水牯在大雁背上恢复过来后,起身拉出留在大雁体内的男根,抓起枕巾擦了擦下面,就乖顺地趴在了大雁的身边,大雁明白水牯的意思——该你上了!水牯的举动给了大雁莫大的慰藉,趴在水牯的背上,大雁一扫心中的屈辱感,对水牯生出亲密无间的兄弟般的情谊:光棍苦,苦中要寻乐!
让水牯粗暴折腾得身疲体软的大雁,怀着纷乱的心绪把那根半硬不软的东西放在水牯股沟的毛丛里来回蹭着,但始终无法使之坚挺。
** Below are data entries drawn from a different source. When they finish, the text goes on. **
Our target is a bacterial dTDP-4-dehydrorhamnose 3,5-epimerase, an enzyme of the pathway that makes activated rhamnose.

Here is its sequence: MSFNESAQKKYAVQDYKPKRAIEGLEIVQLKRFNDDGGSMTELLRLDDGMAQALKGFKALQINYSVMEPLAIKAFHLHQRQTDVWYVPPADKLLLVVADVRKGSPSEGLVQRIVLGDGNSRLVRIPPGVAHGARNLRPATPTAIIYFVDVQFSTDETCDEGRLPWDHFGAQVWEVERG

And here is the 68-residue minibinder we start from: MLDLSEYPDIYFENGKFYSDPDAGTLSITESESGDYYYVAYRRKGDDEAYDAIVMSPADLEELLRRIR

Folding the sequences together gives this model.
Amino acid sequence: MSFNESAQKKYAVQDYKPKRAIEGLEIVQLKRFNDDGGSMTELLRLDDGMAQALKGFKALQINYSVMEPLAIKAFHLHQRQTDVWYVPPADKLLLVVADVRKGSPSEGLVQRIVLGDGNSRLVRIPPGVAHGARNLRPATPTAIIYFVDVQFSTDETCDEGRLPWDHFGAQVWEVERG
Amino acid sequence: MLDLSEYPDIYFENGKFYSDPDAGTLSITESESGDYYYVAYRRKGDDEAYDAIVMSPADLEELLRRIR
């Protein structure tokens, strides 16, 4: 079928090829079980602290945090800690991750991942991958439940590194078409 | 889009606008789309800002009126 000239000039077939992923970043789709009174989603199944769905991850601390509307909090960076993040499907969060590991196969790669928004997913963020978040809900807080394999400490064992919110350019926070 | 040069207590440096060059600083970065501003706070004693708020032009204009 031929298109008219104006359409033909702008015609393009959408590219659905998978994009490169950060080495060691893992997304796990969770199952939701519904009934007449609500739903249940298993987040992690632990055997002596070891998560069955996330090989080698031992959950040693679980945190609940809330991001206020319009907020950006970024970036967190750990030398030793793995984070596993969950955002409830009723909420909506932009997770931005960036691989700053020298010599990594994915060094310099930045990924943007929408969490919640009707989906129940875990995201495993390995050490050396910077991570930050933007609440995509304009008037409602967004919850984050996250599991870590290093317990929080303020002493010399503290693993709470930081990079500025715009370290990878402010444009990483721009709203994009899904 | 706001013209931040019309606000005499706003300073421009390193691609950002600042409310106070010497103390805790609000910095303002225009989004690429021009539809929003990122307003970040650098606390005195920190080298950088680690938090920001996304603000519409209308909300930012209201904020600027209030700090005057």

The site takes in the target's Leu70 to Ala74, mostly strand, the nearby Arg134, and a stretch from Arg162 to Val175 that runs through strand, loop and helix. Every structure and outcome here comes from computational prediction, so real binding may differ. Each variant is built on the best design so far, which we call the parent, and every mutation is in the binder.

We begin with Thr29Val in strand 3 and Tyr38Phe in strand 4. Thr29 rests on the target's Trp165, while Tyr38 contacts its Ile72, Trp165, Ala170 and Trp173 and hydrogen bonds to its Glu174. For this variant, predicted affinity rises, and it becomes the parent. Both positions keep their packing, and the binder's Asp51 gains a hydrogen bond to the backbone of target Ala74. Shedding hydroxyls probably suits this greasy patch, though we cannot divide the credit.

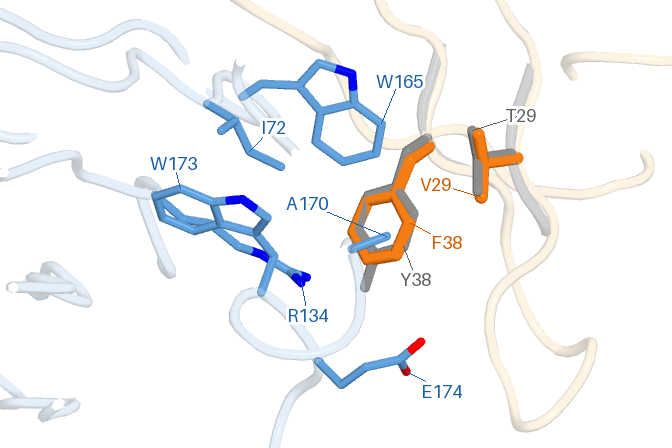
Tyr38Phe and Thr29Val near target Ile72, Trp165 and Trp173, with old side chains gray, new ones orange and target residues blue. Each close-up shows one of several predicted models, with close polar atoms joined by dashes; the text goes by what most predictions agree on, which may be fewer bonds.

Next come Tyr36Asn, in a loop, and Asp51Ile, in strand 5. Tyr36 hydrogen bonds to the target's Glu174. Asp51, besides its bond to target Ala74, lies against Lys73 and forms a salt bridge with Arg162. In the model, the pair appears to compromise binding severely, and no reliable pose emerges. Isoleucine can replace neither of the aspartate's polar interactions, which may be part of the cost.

静静地趴了一会后,憾意地翻身下来拉过脚头的被子盖在两个身上,亲密地搂抱着水牯在他的鼾声中踏实地进入梦乡。
睡梦中的大雁或醒于水牯的拥吻,或醒于水牯的压骑。怀着已委身于人的归宿感及破戒后的放纵心理,完全屈服在水牯体下,忍着痛楚任由他在身上尽情地挥洒着激情,在体内畅快淋漓地肆意驰骋。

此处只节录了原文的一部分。